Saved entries
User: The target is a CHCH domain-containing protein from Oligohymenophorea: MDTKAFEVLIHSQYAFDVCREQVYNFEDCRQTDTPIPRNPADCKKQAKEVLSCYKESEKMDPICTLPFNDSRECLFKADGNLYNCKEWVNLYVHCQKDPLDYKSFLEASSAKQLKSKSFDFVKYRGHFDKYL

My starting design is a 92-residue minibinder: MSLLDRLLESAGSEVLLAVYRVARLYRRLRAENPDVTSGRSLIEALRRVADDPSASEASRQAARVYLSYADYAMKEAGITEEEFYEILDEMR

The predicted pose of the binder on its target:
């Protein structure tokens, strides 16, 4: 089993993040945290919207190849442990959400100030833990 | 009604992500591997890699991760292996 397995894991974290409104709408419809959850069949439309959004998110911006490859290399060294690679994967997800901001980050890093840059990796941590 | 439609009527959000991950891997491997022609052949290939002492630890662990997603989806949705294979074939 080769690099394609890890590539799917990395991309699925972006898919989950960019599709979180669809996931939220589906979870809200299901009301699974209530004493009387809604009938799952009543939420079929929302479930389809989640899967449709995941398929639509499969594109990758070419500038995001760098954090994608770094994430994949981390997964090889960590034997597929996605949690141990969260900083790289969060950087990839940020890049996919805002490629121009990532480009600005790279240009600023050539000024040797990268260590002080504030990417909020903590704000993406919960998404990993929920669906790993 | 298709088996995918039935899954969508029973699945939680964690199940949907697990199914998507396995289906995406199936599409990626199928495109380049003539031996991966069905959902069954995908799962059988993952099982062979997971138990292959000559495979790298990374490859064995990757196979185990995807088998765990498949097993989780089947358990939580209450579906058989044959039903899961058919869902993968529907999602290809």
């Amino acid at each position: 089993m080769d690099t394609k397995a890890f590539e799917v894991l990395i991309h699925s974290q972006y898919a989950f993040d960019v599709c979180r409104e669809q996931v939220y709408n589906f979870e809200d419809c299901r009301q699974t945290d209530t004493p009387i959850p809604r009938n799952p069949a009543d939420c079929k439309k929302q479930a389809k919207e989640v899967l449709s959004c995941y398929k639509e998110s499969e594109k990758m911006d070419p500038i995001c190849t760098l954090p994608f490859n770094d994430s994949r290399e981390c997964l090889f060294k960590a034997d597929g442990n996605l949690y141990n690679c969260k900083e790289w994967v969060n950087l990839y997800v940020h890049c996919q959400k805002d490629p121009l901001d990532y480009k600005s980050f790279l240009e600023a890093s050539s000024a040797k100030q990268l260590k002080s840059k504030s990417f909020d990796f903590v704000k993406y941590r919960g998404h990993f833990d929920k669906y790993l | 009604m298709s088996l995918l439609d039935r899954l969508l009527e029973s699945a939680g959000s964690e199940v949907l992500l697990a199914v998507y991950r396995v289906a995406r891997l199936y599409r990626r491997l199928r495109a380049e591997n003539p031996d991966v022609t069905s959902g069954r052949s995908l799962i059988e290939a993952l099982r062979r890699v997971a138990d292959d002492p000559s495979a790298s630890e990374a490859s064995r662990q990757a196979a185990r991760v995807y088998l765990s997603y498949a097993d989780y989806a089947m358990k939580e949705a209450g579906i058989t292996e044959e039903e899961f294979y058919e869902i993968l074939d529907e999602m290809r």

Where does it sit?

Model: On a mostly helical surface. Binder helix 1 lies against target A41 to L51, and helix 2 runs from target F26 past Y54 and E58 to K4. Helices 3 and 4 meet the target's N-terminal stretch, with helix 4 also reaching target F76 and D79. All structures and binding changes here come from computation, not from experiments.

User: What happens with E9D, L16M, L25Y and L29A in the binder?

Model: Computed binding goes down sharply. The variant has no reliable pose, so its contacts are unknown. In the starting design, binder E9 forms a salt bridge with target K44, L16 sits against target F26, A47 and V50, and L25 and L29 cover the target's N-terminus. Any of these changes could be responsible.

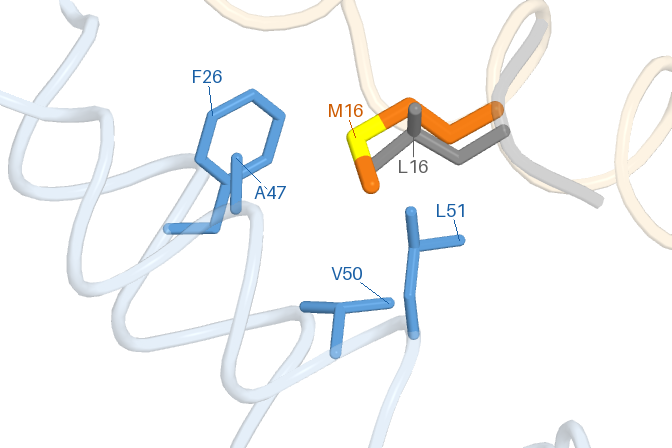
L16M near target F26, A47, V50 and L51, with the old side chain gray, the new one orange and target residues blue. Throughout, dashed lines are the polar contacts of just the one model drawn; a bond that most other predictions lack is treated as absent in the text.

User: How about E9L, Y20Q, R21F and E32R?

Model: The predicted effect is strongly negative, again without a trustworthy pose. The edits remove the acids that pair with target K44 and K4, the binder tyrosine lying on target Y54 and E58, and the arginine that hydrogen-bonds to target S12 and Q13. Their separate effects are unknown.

--

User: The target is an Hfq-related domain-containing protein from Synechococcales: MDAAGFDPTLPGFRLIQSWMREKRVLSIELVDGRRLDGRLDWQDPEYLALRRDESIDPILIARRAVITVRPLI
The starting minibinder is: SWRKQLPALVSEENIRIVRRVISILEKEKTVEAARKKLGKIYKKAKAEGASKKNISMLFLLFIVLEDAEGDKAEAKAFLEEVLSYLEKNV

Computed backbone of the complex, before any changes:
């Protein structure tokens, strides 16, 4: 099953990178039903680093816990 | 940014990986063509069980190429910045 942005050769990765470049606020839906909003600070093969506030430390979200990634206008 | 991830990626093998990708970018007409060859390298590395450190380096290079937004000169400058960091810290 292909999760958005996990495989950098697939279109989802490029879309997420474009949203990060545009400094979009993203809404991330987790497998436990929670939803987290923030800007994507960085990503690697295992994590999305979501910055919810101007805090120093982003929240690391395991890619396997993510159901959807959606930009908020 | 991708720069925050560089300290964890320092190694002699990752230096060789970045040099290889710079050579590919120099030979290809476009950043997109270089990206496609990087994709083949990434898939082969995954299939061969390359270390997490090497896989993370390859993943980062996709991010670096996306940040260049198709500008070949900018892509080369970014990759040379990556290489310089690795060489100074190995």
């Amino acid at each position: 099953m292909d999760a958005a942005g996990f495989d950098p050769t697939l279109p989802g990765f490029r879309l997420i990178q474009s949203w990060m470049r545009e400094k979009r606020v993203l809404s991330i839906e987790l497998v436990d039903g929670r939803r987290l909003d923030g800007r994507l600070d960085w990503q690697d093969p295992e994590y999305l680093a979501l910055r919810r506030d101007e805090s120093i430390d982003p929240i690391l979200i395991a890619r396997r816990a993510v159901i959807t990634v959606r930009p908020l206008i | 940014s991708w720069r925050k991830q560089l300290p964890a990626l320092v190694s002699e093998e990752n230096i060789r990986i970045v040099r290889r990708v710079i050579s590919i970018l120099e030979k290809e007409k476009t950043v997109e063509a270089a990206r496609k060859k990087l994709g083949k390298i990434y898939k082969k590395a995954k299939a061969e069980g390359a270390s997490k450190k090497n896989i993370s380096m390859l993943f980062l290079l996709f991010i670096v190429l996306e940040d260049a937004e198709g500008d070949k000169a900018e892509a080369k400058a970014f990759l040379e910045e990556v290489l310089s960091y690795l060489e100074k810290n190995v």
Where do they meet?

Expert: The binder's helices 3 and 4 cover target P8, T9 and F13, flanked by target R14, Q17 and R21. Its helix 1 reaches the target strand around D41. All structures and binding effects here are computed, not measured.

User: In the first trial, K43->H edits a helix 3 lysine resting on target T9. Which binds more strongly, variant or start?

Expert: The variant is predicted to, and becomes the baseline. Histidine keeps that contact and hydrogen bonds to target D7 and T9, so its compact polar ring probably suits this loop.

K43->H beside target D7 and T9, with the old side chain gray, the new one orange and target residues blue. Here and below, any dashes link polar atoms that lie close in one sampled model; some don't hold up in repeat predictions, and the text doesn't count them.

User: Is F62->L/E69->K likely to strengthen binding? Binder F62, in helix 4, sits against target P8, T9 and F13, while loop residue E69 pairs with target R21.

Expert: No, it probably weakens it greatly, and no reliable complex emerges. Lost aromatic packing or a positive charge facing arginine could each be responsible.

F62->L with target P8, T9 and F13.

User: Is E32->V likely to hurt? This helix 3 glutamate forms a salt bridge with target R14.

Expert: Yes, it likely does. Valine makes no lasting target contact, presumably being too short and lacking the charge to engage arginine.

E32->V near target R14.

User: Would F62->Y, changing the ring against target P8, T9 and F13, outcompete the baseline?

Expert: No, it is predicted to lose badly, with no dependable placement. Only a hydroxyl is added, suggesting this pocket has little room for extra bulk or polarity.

§ Work task
Using the entries above, repeat only the lines from the one containing "Model: On a" through the one containing "Model: Computed binding", end lines included.

§ Answer to this problem
Model: On a mostly helical surface. Binder helix 1 lies against target A41 to L51, and helix 2 runs from target F26 past Y54 and E58 to K4. Helices 3 and 4 meet the target's N-terminal stretch, with helix 4 also reaching target F76 and D79. All structures and binding changes here come from computation, not from experiments.

User: What happens with E9D, L16M, L25Y and L29A in the binder?

Model: Computed binding goes down sharply. The variant has no reliable pose, so its contacts are unknown. In the starting design, binder E9 forms a salt bridge with target K44, L16 sits against target F26, A47 and V50, and L25 and L29 cover the target's N-terminus. Any of these changes could be responsible.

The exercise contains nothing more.